[Source records]
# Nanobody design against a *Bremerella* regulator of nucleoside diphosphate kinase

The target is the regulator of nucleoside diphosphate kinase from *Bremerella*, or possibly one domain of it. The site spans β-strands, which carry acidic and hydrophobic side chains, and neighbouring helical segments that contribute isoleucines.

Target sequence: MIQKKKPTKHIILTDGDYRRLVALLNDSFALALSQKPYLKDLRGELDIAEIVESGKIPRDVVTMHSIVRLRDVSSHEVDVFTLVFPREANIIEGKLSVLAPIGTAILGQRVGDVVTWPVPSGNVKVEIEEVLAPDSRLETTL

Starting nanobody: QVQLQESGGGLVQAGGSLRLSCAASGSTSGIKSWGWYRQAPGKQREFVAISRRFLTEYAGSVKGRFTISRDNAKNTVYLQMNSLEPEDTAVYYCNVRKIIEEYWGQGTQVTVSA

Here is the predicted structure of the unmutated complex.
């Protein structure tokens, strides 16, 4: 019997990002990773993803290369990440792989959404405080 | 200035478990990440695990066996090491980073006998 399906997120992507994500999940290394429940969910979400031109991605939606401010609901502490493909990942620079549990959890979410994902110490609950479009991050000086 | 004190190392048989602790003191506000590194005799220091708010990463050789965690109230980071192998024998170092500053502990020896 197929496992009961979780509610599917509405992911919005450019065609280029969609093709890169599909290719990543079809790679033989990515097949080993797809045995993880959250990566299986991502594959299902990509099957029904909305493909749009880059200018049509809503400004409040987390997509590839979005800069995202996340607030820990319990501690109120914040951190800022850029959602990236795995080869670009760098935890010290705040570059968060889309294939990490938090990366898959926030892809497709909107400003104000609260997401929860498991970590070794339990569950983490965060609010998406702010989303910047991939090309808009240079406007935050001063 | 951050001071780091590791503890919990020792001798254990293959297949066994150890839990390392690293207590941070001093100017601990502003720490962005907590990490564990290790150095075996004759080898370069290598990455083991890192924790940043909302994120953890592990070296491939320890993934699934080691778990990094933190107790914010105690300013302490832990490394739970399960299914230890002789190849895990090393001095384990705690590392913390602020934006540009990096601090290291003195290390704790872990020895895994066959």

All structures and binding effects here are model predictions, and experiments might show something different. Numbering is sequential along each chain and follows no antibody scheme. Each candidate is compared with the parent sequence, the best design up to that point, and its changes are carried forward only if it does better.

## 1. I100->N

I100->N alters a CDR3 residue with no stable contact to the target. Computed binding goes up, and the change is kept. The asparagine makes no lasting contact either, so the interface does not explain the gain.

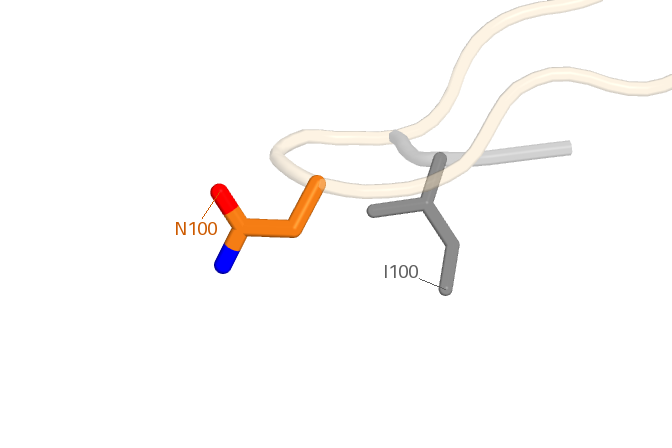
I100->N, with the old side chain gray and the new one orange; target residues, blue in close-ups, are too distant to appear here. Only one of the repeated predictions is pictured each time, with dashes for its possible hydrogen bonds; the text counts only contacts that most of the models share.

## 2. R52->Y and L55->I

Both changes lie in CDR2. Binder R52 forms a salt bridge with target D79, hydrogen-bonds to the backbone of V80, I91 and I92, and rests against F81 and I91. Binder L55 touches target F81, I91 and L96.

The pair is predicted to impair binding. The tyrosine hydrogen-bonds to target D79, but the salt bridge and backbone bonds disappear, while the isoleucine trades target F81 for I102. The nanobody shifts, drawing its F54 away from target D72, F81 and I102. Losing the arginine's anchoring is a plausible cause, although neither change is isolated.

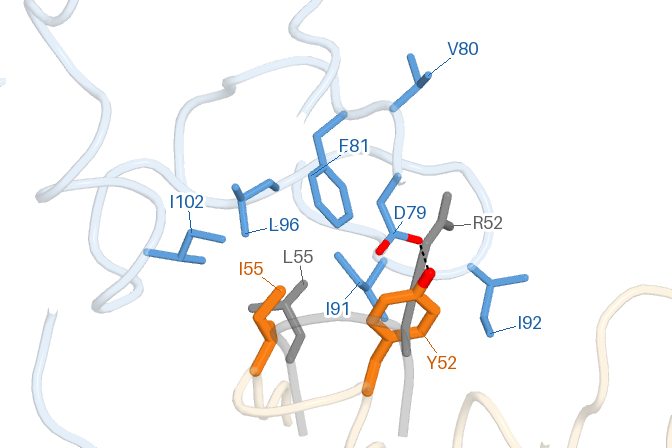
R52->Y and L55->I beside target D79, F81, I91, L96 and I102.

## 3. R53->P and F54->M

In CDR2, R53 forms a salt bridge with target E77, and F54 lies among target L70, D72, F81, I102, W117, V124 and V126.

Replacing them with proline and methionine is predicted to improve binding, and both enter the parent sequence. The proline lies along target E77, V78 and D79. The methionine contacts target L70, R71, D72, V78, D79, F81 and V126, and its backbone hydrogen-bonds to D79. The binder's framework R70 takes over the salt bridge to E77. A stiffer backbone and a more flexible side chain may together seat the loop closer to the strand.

EXERCISE REQUIREMENTS: Whenever a line of the records holds the string "only", pick it out and copy it.

TASK SOLUTION:
All structures and binding effects here are model predictions, and experiments might show something different. Numbering is sequential along each chain and follows no antibody scheme. Each candidate is compared with the parent sequence, the best design up to that point, and its changes are carried forward only if it does better.
I100->N, with the old side chain gray and the new one orange; target residues, blue in close-ups, are too distant to appear here. Only one of the repeated predictions is pictured each time, with dashes for its possible hydrogen bonds; the text counts only contacts that most of the models share.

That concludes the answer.